A sudden halt in the use of benzodiazepines can cause dangerous effects, such as seizures. People should work with supervising physicians to determine a dosing schedule that best fits their needs, as the tapering schedule depends on the strength of the drug being taken and the length of time that the person has been using the medication.
At times, physicians may prescribe diazepam to their patients, as some see this medication as an easier one to taper in cases of benzodiazepine detox. Detox from benzodiazepines is not a quick process; it can last two months or longer.
Medications Used for Stimulant Detox
According to SAMHSA, depression is one of the most prominent symptoms experienced during stimulant withdrawal. Antidepressant medications may help clients who experience this depression. Trazodone, which is an antidepressant, may also help if the person is experiencing insomnia.
Specific Symptom Management
While certain medications are designed to address withdrawal and relapse prevention for certain drugs of abuse, other medications are used to address specific symptoms that may occur during withdrawal and ongoing recovery.
As previously stated, trazodone is sometimes used to help individuals who are experiencing insomnia during addiction treatment. If trazodone is ineffective or not an option for other reasons, there are several other medications that medical professionals can utilize to ease insomnia. If the client is on a tapered benzodiazepine dose, for example, it may be effective for the dosage to be taken at night to promote sleep. There are medications specifically designed to aid sleep, such as Ambien or Lunesta, but these medications may not be prescribed regularly due to their abuse and addiction potential, per an article in the Journal of Addictive Diseases. Amitriptyline, another antidepressant, was shown in a study to be as effective for insomnia as the benzodiazepine Ativan.

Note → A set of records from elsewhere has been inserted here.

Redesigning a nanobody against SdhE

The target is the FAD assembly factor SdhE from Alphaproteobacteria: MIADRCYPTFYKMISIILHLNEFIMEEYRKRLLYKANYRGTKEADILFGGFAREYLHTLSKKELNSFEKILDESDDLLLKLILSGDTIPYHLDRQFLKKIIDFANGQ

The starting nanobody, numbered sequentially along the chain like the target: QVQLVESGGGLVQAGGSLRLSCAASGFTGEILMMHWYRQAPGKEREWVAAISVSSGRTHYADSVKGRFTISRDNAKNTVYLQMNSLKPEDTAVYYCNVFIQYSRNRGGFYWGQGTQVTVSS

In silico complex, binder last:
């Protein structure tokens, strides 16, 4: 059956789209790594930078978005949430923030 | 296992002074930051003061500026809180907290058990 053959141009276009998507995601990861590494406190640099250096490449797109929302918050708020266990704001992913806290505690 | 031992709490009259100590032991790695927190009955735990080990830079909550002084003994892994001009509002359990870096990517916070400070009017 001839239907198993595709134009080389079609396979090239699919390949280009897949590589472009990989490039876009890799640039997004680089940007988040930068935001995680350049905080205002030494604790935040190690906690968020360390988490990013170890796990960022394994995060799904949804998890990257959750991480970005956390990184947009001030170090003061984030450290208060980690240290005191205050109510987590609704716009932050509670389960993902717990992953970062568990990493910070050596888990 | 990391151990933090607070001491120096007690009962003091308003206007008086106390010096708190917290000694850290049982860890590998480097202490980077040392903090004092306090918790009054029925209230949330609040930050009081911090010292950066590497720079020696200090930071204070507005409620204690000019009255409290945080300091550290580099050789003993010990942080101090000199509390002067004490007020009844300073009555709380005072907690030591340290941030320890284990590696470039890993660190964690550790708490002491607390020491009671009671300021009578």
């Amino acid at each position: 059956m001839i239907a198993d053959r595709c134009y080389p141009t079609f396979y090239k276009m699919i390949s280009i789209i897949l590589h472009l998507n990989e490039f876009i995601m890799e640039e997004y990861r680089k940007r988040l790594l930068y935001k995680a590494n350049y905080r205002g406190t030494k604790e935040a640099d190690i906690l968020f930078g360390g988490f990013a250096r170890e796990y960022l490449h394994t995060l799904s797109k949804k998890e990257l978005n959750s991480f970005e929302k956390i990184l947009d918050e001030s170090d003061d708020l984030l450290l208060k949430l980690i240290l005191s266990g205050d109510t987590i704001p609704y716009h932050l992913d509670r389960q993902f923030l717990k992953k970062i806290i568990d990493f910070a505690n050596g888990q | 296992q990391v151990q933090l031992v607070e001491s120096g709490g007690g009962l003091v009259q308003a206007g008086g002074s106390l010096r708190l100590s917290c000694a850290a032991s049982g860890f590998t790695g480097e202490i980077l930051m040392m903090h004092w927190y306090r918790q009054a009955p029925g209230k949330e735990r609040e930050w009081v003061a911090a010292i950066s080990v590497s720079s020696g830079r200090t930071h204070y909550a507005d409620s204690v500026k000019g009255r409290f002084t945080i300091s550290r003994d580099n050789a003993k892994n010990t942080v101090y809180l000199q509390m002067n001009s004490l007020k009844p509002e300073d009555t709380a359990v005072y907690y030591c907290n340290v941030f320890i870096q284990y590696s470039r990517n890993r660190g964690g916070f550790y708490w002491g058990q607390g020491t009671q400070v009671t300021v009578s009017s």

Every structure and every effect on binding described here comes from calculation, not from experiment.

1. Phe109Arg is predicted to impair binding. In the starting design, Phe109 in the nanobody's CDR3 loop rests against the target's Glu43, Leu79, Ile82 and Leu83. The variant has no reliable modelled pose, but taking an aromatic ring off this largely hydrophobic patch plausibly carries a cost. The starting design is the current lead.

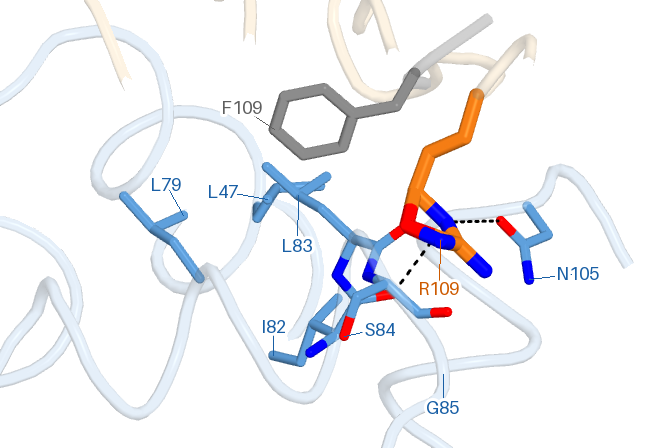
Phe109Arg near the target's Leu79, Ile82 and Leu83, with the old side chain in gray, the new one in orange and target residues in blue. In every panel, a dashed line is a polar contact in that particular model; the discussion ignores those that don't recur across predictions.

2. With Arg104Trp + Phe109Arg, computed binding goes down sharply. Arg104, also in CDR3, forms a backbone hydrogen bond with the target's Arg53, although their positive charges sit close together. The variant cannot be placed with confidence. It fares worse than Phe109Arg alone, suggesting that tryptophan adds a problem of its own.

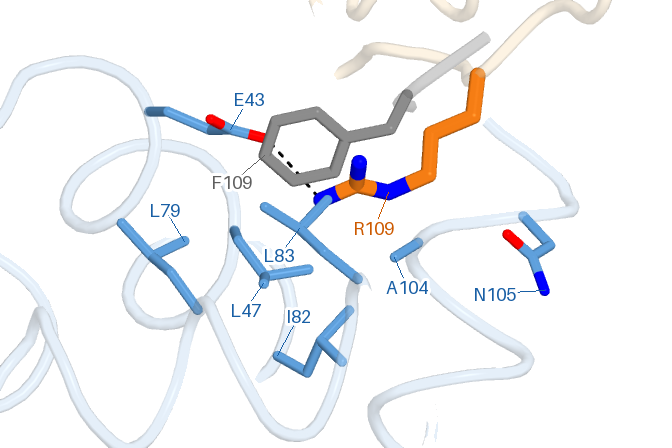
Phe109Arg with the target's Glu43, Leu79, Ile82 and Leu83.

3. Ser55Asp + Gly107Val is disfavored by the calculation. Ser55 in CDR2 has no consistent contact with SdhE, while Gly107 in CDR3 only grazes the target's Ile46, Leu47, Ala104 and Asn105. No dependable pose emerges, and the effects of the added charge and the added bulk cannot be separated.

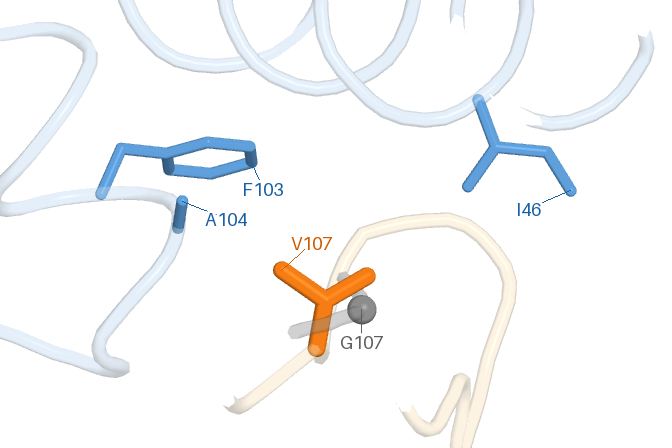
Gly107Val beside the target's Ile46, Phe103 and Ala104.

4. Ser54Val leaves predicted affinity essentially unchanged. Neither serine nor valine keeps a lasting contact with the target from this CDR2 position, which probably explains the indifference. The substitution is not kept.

Anxiety is a common symptom experienced by those in withdrawal. Most illicit drugs, as well as medications that are associated with dependency, can cause anxiety to present itself in addition to other withdrawal symptoms. The University of Maryland Medical Center warns that withdrawal can produce symptoms that are extremely similar to panic attacks, as well as cause individuals to develop this anxiety rapidly. At times, antidepressants are the first line of treatment for anxiety symptoms, especially where the use of benzodiazepines may be contraindicated. The US National Library of Medicine lists clonidine, a medication generally used for hypertension, as an option for treating anxiety during medical detox. Antidepressants – typically medications classified as SSRI medications – are also utilized when a person experiences depression related to the medical detox process.

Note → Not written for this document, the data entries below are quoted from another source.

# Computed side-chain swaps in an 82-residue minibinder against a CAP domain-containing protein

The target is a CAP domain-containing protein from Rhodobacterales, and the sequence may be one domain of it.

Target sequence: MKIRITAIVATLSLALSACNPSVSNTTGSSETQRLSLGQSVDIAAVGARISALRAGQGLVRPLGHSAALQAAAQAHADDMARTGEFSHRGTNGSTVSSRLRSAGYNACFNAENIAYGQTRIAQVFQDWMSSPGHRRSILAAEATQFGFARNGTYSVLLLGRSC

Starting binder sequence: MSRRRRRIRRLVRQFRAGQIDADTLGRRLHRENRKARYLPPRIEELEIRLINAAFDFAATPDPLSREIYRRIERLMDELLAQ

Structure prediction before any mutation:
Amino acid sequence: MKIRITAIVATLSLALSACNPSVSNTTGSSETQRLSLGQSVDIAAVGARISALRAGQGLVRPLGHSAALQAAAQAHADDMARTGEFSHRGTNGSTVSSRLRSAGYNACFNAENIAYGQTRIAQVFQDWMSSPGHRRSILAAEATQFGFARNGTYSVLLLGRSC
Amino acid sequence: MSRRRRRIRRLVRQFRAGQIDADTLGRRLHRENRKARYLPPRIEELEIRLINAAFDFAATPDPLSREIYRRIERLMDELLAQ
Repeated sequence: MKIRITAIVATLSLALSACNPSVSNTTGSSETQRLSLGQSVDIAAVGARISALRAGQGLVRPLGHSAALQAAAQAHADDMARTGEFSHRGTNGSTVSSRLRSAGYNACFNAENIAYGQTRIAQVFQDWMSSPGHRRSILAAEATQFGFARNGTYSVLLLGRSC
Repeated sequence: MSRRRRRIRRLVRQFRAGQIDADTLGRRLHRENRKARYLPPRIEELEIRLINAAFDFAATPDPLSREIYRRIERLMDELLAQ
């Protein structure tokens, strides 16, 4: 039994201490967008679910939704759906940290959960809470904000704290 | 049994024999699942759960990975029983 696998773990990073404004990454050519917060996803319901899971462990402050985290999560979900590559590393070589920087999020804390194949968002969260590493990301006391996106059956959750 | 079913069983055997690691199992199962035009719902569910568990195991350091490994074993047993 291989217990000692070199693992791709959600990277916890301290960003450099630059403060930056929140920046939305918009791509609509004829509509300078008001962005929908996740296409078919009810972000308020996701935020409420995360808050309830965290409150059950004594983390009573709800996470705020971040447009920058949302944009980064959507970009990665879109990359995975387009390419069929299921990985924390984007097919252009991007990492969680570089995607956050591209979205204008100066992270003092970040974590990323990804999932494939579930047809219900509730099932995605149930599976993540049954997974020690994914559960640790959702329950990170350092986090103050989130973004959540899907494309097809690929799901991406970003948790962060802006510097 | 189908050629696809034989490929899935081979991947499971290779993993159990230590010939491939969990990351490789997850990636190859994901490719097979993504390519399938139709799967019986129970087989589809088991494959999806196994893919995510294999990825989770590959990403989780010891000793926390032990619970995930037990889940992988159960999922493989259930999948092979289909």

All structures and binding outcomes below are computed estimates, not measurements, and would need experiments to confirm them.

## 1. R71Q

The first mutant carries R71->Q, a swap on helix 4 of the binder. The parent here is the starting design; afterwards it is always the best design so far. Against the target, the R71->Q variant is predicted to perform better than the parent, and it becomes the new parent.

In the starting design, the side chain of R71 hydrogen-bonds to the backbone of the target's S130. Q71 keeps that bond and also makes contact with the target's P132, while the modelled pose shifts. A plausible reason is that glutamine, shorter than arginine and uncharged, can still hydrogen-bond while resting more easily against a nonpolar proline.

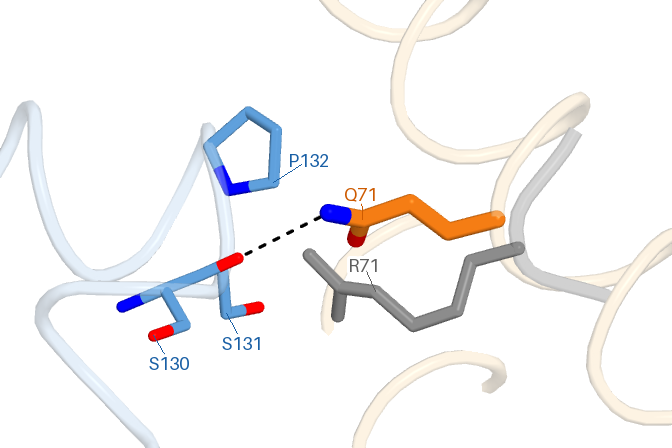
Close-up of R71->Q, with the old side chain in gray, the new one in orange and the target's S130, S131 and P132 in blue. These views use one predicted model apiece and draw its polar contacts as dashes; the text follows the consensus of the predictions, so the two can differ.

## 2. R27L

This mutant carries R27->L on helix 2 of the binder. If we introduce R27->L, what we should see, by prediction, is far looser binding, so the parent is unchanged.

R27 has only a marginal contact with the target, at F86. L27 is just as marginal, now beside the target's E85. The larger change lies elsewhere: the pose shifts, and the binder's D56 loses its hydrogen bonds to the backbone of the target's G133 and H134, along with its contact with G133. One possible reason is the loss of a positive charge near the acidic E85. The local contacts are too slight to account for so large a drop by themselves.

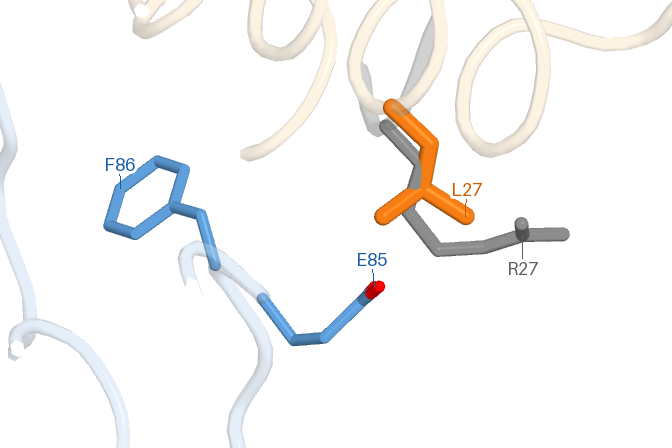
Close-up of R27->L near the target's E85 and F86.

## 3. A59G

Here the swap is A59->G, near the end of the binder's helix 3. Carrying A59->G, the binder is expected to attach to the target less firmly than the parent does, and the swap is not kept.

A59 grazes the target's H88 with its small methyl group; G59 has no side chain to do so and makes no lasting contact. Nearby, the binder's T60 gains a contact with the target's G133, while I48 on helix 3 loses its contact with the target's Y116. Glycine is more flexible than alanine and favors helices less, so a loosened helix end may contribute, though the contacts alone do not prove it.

Nausea and vomiting associated with medical detox can be caused by multiple factors and can become severe at times. If the nausea is mild, over-the-counter medications like bismuth subcarbonate, also known as kaopectate or Pepto Bismol, may be effective. Certain motion sickness medications, such as dimenhydrinate or meclizine hydrochloride (Dramamine), may also be used in some instances. If the nausea and vomiting are severe, there are various prescription medications that medical professionals can prescribe. A publication by the American Cancer Society describes several antiemetic medications that may be helpful, such as ondansetron (Zofran), metoclopramide (Reglan), promethazine (Phenergan), and prochlorperazine (Compazine). Unless contraindicated, lorazepam (Ativan) and alprazolam (Xanax) – two anti-anxiety medications – may also be effective in treating nausea and vomiting.
Although medications can be helpful during detox and ongoing recovery, they do not constitute addiction treatment on their own. They should be used in conjunction with a complete treatment program that incorporates traditional therapies, such as individual and group counseling. There is no cure or quick fix for addiction; comprehensive care is needed to ensure long-term recovery.